-- WHAT YOU NEED TO DO --
Word for word, set down the records and skip each picture.

===== STORED DATA =====

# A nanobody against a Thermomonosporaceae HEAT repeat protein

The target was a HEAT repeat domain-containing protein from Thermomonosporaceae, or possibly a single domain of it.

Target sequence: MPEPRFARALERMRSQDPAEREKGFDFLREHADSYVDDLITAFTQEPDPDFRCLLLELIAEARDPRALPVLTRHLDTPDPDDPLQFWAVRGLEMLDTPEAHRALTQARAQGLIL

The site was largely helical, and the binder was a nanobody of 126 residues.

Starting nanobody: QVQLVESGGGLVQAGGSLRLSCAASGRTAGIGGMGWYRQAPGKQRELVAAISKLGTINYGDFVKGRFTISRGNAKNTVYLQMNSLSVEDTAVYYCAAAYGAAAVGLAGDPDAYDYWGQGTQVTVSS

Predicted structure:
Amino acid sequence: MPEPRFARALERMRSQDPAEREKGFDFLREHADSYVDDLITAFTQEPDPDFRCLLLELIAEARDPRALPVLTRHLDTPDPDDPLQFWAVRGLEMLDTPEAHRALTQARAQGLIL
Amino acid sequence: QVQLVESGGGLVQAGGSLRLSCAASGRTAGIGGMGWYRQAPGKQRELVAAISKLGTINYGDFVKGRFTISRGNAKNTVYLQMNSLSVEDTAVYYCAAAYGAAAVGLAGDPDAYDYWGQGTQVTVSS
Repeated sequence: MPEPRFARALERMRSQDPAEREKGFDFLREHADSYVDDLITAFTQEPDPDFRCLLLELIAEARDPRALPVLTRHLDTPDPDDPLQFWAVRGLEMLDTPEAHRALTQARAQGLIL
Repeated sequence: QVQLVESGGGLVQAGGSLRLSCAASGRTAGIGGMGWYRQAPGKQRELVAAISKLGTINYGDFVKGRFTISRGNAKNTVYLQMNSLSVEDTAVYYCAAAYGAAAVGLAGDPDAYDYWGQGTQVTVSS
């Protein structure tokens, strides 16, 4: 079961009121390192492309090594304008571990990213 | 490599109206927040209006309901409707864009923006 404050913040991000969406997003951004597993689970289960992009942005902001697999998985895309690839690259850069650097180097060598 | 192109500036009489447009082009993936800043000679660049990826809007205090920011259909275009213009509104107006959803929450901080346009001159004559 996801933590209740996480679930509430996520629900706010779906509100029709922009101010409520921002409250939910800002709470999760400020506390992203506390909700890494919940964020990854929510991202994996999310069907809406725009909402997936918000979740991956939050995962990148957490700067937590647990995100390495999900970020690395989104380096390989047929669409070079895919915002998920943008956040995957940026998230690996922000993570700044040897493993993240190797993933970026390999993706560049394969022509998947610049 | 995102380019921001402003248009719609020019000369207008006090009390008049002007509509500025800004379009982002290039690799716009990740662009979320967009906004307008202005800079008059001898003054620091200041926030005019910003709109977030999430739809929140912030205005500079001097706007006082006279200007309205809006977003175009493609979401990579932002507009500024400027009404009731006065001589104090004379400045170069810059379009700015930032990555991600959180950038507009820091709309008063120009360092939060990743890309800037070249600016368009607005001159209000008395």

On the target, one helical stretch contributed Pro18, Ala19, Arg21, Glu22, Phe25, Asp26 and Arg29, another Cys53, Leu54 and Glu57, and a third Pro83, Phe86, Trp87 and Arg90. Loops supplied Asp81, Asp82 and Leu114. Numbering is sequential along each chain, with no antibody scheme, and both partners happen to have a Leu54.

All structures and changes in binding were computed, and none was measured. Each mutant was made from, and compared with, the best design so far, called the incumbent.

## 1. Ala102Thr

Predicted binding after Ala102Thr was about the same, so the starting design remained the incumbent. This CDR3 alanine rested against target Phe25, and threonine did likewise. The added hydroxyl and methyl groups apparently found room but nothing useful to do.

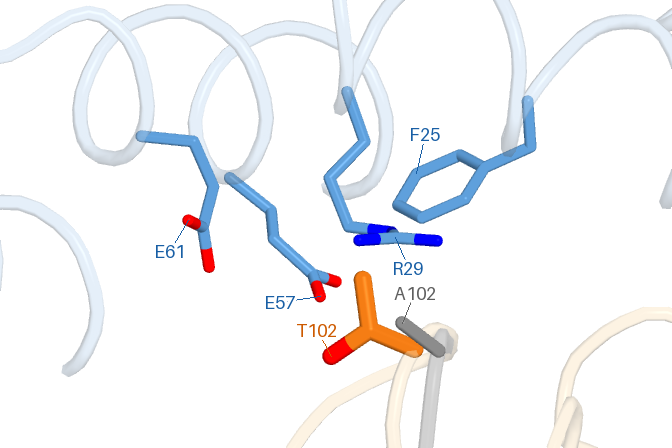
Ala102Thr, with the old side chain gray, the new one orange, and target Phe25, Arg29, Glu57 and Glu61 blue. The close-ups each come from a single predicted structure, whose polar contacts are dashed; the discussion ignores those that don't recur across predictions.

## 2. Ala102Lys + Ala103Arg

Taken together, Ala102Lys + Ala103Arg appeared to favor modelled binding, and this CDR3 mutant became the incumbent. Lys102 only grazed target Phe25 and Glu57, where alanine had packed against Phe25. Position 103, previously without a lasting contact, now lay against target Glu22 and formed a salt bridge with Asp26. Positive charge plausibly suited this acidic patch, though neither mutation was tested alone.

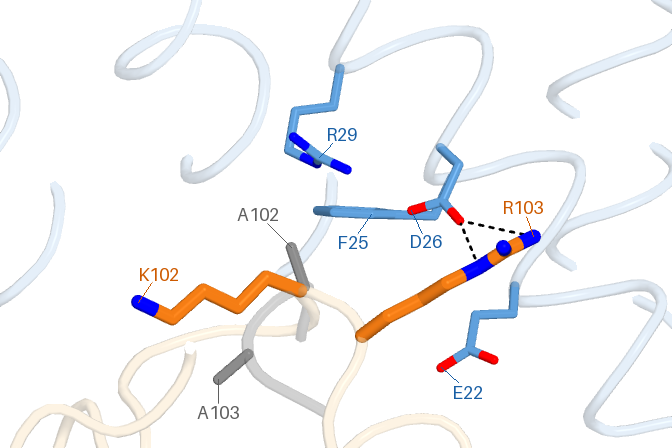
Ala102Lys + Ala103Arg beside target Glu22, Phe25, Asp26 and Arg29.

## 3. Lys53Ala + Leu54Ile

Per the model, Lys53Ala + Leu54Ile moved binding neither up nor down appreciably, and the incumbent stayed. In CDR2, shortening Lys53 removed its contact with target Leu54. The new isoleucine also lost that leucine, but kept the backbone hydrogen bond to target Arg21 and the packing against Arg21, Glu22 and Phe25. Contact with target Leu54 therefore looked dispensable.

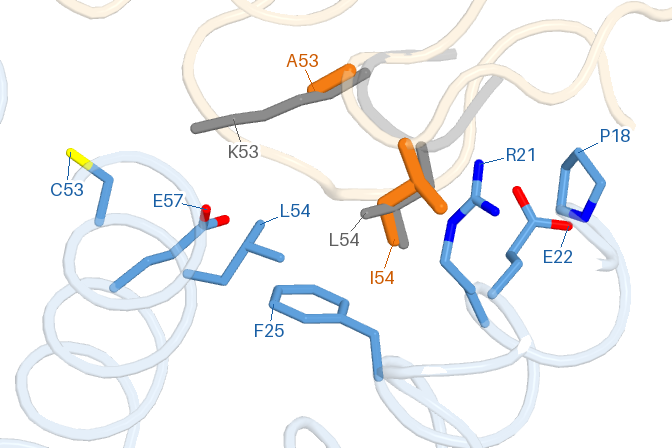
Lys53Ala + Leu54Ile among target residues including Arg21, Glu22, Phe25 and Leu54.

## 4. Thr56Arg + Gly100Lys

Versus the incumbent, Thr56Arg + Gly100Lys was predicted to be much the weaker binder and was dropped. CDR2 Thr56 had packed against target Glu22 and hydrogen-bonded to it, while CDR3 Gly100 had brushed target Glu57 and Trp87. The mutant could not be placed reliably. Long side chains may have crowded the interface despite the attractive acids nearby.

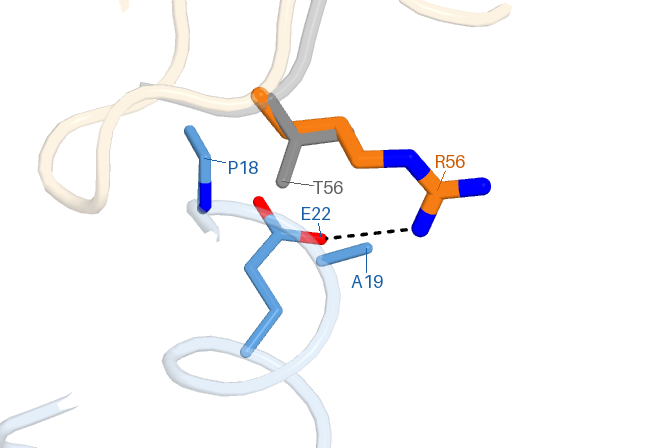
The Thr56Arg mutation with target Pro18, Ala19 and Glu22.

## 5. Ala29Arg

=====

-- ANSWER TO THIS EXERCISE --
# A nanobody against a Thermomonosporaceae HEAT repeat protein

The target was a HEAT repeat domain-containing protein from Thermomonosporaceae, or possibly a single domain of it.

Target sequence: MPEPRFARALERMRSQDPAEREKGFDFLREHADSYVDDLITAFTQEPDPDFRCLLLELIAEARDPRALPVLTRHLDTPDPDDPLQFWAVRGLEMLDTPEAHRALTQARAQGLIL

The site was largely helical, and the binder was a nanobody of 126 residues.

Starting nanobody: QVQLVESGGGLVQAGGSLRLSCAASGRTAGIGGMGWYRQAPGKQRELVAAISKLGTINYGDFVKGRFTISRGNAKNTVYLQMNSLSVEDTAVYYCAAAYGAAAVGLAGDPDAYDYWGQGTQVTVSS

Predicted structure:
Amino acid sequence: MPEPRFARALERMRSQDPAEREKGFDFLREHADSYVDDLITAFTQEPDPDFRCLLLELIAEARDPRALPVLTRHLDTPDPDDPLQFWAVRGLEMLDTPEAHRALTQARAQGLIL
Amino acid sequence: QVQLVESGGGLVQAGGSLRLSCAASGRTAGIGGMGWYRQAPGKQRELVAAISKLGTINYGDFVKGRFTISRGNAKNTVYLQMNSLSVEDTAVYYCAAAYGAAAVGLAGDPDAYDYWGQGTQVTVSS
Repeated sequence: MPEPRFARALERMRSQDPAEREKGFDFLREHADSYVDDLITAFTQEPDPDFRCLLLELIAEARDPRALPVLTRHLDTPDPDDPLQFWAVRGLEMLDTPEAHRALTQARAQGLIL
Repeated sequence: QVQLVESGGGLVQAGGSLRLSCAASGRTAGIGGMGWYRQAPGKQRELVAAISKLGTINYGDFVKGRFTISRGNAKNTVYLQMNSLSVEDTAVYYCAAAYGAAAVGLAGDPDAYDYWGQGTQVTVSS
């Protein structure tokens, strides 16, 4: 079961009121390192492309090594304008571990990213 | 490599109206927040209006309901409707864009923006 404050913040991000969406997003951004597993689970289960992009942005902001697999998985895309690839690259850069650097180097060598 | 192109500036009489447009082009993936800043000679660049990826809007205090920011259909275009213009509104107006959803929450901080346009001159004559 996801933590209740996480679930509430996520629900706010779906509100029709922009101010409520921002409250939910800002709470999760400020506390992203506390909700890494919940964020990854929510991202994996999310069907809406725009909402997936918000979740991956939050995962990148957490700067937590647990995100390495999900970020690395989104380096390989047929669409070079895919915002998920943008956040995957940026998230690996922000993570700044040897493993993240190797993933970026390999993706560049394969022509998947610049 | 995102380019921001402003248009719609020019000369207008006090009390008049002007509509500025800004379009982002290039690799716009990740662009979320967009906004307008202005800079008059001898003054620091200041926030005019910003709109977030999430739809929140912030205005500079001097706007006082006279200007309205809006977003175009493609979401990579932002507009500024400027009404009731006065001589104090004379400045170069810059379009700015930032990555991600959180950038507009820091709309008063120009360092939060990743890309800037070249600016368009607005001159209000008395």

On the target, one helical stretch contributed Pro18, Ala19, Arg21, Glu22, Phe25, Asp26 and Arg29, another Cys53, Leu54 and Glu57, and a third Pro83, Phe86, Trp87 and Arg90. Loops supplied Asp81, Asp82 and Leu114. Numbering is sequential along each chain, with no antibody scheme, and both partners happen to have a Leu54.

All structures and changes in binding were computed, and none was measured. Each mutant was made from, and compared with, the best design so far, called the incumbent.

## 1. Ala102Thr

Predicted binding after Ala102Thr was about the same, so the starting design remained the incumbent. This CDR3 alanine rested against target Phe25, and threonine did likewise. The added hydroxyl and methyl groups apparently found room but nothing useful to do.

Ala102Thr, with the old side chain gray, the new one orange, and target Phe25, Arg29, Glu57 and Glu61 blue. The close-ups each come from a single predicted structure, whose polar contacts are dashed; the discussion ignores those that don't recur across predictions.

## 2. Ala102Lys + Ala103Arg

Taken together, Ala102Lys + Ala103Arg appeared to favor modelled binding, and this CDR3 mutant became the incumbent. Lys102 only grazed target Phe25 and Glu57, where alanine had packed against Phe25. Position 103, previously without a lasting contact, now lay against target Glu22 and formed a salt bridge with Asp26. Positive charge plausibly suited this acidic patch, though neither mutation was tested alone.

Ala102Lys + Ala103Arg beside target Glu22, Phe25, Asp26 and Arg29.

## 3. Lys53Ala + Leu54Ile

Per the model, Lys53Ala + Leu54Ile moved binding neither up nor down appreciably, and the incumbent stayed. In CDR2, shortening Lys53 removed its contact with target Leu54. The new isoleucine also lost that leucine, but kept the backbone hydrogen bond to target Arg21 and the packing against Arg21, Glu22 and Phe25. Contact with target Leu54 therefore looked dispensable.

Lys53Ala + Leu54Ile among target residues including Arg21, Glu22, Phe25 and Leu54.

## 4. Thr56Arg + Gly100Lys

Versus the incumbent, Thr56Arg + Gly100Lys was predicted to be much the weaker binder and was dropped. CDR2 Thr56 had packed against target Glu22 and hydrogen-bonded to it, while CDR3 Gly100 had brushed target Glu57 and Trp87. The mutant could not be placed reliably. Long side chains may have crowded the interface despite the attractive acids nearby.

The Thr56Arg mutation with target Pro18, Ala19 and Glu22.

## 5. Ala29Arg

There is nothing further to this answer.